While they won't overtake traditional PCs completely, they will sell well, she says. Tablets made by other manufacturers may not come with a complementary digital platform that drives content sales the way the iPad does. Sure, some tablets will have the Android Market, but those profits go to Google and developers.

Further, Cook says he's counting on the iPad (and the iPhone) having the same effect that the early iPod did on Mac sales: it drove them up. People who probably had never used a Mac went into an Apple Store to buy an iPod and gave a Mac a spin.

iTunes is the key
But how long can Apple keep up high margins on products that slowly get commoditized is a valid question. As time goes on, the margins on selling hardware itself are going to get lower and lower, and competitors will be able to cheaply reproduce similar stuff--see MacBook Pro lookalikes from HP and Dell, or almost any MP3 player today.
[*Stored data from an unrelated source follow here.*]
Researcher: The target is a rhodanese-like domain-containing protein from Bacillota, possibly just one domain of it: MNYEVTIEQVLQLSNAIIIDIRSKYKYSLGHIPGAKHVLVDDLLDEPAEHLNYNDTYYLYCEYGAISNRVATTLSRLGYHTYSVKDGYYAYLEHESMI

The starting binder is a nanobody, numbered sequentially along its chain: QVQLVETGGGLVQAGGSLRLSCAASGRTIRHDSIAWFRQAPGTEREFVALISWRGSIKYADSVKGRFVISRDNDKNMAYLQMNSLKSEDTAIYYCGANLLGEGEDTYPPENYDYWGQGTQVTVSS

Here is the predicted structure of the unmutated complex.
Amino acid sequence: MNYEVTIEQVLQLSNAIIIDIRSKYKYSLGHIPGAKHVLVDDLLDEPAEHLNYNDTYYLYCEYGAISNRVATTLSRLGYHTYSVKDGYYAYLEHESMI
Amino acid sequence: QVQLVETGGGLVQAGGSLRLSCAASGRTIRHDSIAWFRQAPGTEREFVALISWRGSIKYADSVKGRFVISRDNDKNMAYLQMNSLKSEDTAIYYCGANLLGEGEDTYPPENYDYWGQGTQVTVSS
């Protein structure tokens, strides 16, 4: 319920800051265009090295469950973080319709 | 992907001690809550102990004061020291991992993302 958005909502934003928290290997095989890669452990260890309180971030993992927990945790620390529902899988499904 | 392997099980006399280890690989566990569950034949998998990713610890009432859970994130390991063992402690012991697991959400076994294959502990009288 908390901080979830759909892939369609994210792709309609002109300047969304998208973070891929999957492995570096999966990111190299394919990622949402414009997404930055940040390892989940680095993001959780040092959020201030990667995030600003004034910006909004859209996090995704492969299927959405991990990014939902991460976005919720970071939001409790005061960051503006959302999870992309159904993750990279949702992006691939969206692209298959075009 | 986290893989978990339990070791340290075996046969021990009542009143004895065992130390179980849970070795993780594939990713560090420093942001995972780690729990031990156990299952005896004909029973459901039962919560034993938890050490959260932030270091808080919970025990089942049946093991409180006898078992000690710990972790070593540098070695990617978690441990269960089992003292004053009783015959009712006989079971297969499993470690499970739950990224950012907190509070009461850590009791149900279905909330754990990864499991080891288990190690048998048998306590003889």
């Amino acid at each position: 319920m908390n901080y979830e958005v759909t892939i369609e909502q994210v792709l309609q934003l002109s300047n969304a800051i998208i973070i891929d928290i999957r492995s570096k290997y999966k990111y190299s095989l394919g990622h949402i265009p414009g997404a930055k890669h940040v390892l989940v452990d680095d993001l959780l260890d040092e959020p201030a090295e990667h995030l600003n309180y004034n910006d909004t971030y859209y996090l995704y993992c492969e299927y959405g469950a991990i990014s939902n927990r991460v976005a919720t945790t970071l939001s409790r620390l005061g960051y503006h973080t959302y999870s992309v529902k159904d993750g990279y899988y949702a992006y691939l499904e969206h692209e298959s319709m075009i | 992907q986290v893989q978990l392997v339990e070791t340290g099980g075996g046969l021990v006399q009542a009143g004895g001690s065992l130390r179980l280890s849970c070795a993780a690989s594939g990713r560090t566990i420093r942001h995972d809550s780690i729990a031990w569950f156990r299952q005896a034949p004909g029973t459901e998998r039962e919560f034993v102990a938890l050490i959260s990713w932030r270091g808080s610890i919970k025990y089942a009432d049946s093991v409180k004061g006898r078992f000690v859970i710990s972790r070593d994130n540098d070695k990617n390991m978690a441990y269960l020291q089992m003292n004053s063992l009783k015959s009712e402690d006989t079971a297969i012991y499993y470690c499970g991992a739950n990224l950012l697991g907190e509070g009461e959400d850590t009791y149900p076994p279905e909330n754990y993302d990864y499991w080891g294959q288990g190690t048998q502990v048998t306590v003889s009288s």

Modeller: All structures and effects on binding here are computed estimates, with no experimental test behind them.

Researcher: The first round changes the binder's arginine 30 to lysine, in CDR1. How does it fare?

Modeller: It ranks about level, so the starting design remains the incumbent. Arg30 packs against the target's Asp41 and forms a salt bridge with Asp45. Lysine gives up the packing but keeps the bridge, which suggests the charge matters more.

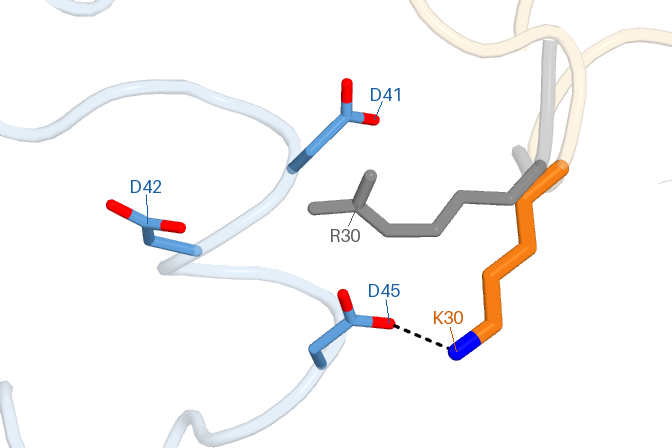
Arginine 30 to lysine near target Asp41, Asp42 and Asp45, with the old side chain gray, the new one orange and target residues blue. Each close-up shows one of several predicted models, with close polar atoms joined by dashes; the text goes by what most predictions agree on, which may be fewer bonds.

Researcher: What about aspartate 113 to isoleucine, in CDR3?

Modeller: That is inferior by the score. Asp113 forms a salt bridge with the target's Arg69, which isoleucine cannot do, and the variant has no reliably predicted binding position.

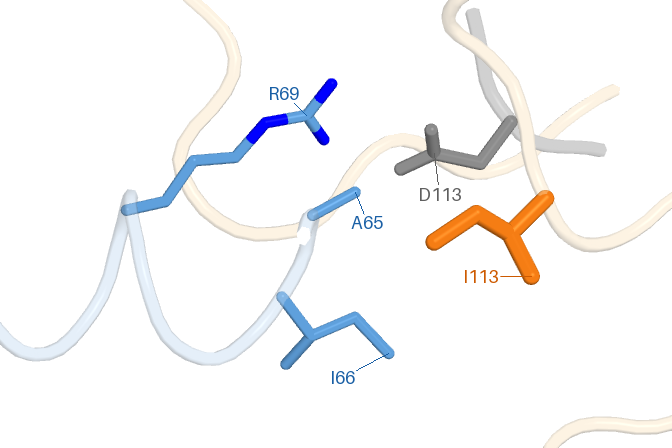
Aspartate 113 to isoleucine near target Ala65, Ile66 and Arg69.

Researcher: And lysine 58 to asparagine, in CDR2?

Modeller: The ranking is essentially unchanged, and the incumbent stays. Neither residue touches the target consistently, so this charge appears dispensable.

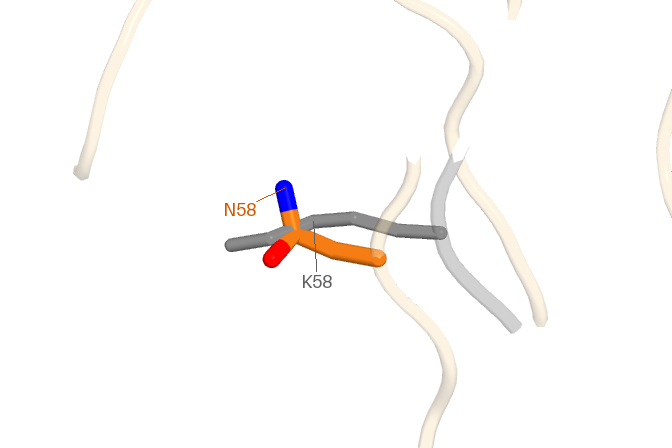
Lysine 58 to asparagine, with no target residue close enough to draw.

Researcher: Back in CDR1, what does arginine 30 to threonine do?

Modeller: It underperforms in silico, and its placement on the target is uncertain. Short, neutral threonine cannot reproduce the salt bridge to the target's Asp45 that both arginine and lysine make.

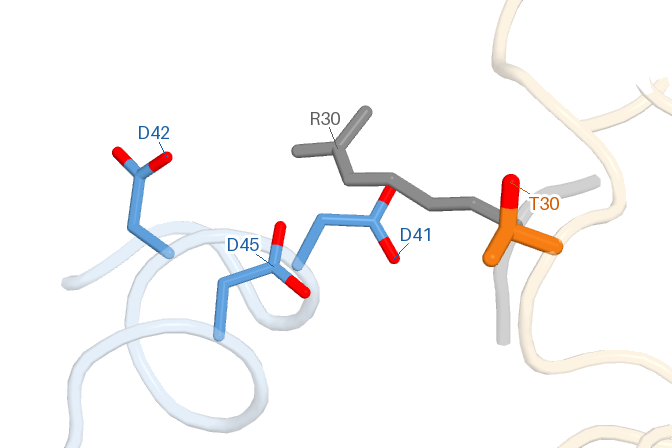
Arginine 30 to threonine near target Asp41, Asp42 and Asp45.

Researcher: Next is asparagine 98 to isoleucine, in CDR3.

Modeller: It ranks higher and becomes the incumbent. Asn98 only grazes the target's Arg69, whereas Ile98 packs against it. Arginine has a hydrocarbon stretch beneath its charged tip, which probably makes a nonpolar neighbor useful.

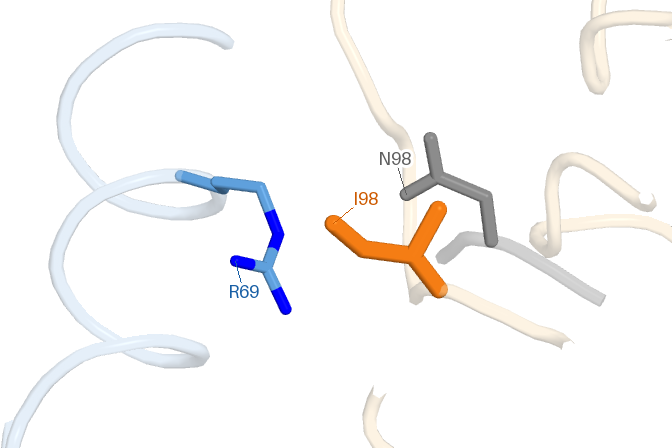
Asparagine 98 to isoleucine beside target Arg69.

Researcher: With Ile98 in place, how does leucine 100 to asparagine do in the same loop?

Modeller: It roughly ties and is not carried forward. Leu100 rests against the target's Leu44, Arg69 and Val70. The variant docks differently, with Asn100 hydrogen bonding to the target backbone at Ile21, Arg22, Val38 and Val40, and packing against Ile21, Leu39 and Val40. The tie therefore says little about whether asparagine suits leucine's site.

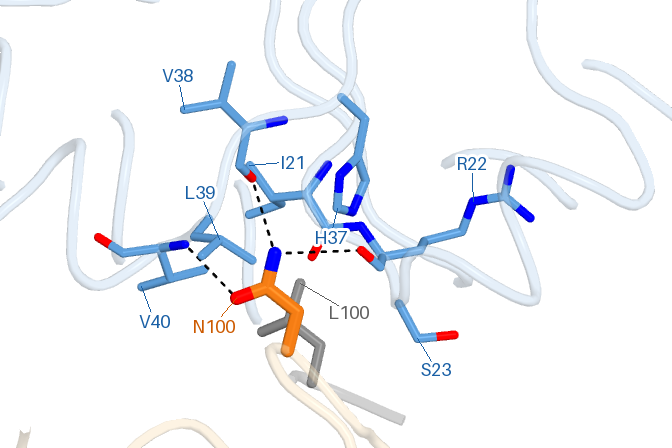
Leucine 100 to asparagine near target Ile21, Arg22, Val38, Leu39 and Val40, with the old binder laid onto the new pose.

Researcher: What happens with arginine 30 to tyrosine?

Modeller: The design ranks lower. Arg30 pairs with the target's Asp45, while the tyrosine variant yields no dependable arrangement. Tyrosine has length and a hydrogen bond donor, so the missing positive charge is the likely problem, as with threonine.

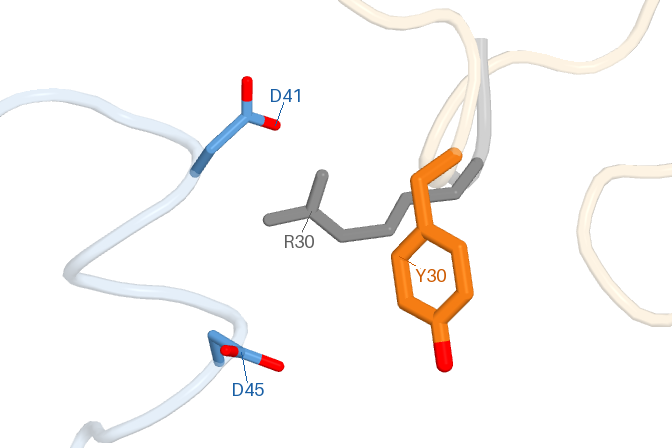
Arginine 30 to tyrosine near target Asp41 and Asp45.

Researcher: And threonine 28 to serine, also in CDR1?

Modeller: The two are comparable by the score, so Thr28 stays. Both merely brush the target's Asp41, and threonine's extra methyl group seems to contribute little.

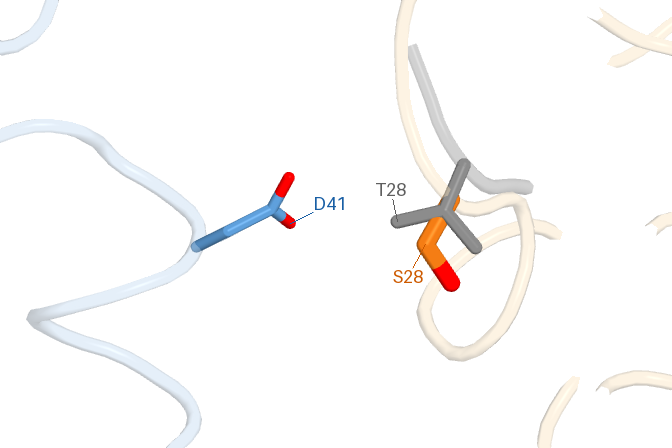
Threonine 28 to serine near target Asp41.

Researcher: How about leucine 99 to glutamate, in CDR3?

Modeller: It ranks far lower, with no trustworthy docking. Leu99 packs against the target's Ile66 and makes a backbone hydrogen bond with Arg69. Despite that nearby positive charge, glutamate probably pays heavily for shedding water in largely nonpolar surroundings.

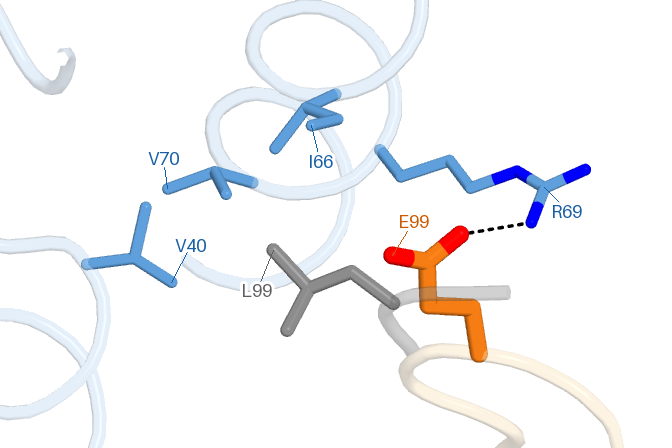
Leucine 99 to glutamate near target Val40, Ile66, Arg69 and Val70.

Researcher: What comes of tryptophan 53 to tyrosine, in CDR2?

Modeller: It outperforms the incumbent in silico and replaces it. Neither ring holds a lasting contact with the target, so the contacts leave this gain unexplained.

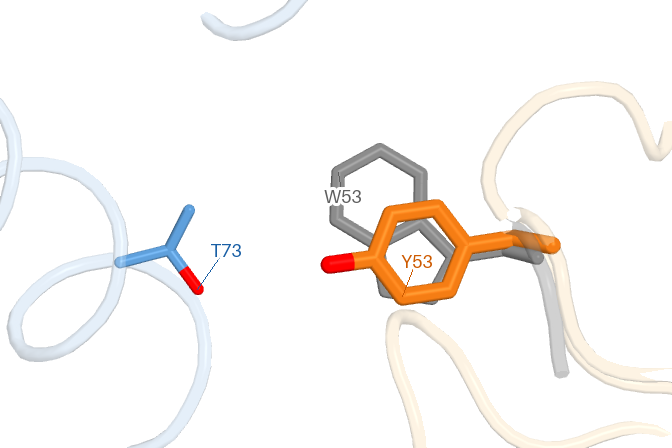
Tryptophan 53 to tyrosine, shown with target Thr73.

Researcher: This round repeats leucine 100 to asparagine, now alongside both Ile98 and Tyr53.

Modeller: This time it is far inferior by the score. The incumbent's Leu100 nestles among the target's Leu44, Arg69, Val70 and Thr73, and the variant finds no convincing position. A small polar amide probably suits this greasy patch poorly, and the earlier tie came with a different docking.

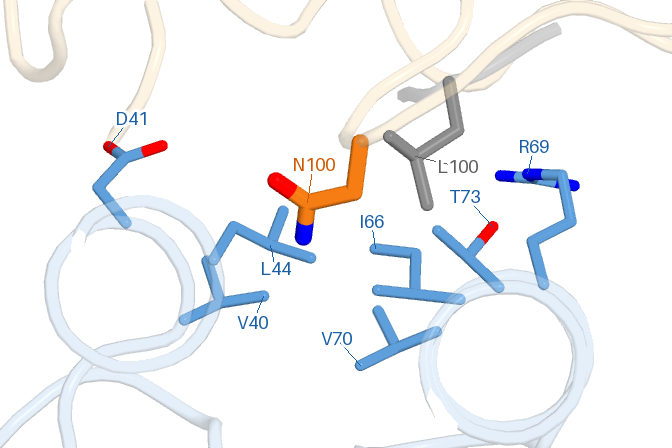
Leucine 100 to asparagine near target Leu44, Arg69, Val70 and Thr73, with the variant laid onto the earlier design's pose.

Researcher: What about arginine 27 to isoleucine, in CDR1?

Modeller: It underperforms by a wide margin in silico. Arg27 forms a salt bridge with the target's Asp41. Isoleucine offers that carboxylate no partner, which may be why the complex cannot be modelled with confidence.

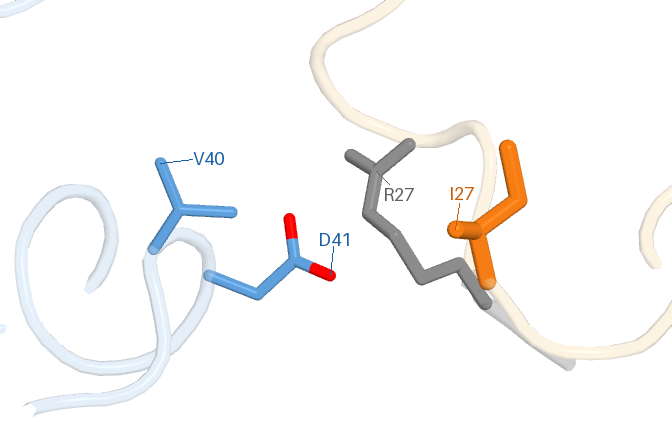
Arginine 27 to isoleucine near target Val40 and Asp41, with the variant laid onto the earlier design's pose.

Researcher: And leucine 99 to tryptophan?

It's possible that iTunes and its associated content stores will be where Apple makes a very significant chunk of its money someday, at least according to MIT professor Cusumano, who researched the issue for his book. iTunes brought in $1.1 billion last quarter. It's sold 10 billion apps so far, and the Mac App Store is just getting started. That number is only going to rise, and it's conceivable that someday Apple could change tactics on hardware, argues Cusumano.

"In many cases, they may end up giving away these devices and making all their money in iTunes," he said.

It's possible, of course, but not everyone agrees, particularly because hardware and its design at Apple is very resource-intensive--lots of time and energy is placed on producing hardware of a certain quality.

Arvind Bhambri, who teaches competitive strategy at USC's Marshall School of Business, thinks tightly integrated hardware and software is always gong to be Apple's plan for growth because it's what sets the company apart.

"Because it's their hardware that's driving a lot of their software revenues. It's a very symbiotic relationship," he said. "It's having one of the richest application platforms that makes their hardware attractive. And attractively designed hardware is what brings people to their App Store to start with."

Apple's increasing reliance on the iPad, in other words, shouldn't be a cause for concern. The iPhone, after all, has been its most popular and profitable product for several years . What it does symbolize is just how prescient it was four years ago to drop "Computer" from Apple Inc.

Correction 6:32 a.m. PT: This story initially erred on revenue figures for Macs and iPads. For the quarter ended December 25, 2010, Apple recorded $5.4 billion in revenue from Mac desktops and laptops, and $4.6 billion from iPads.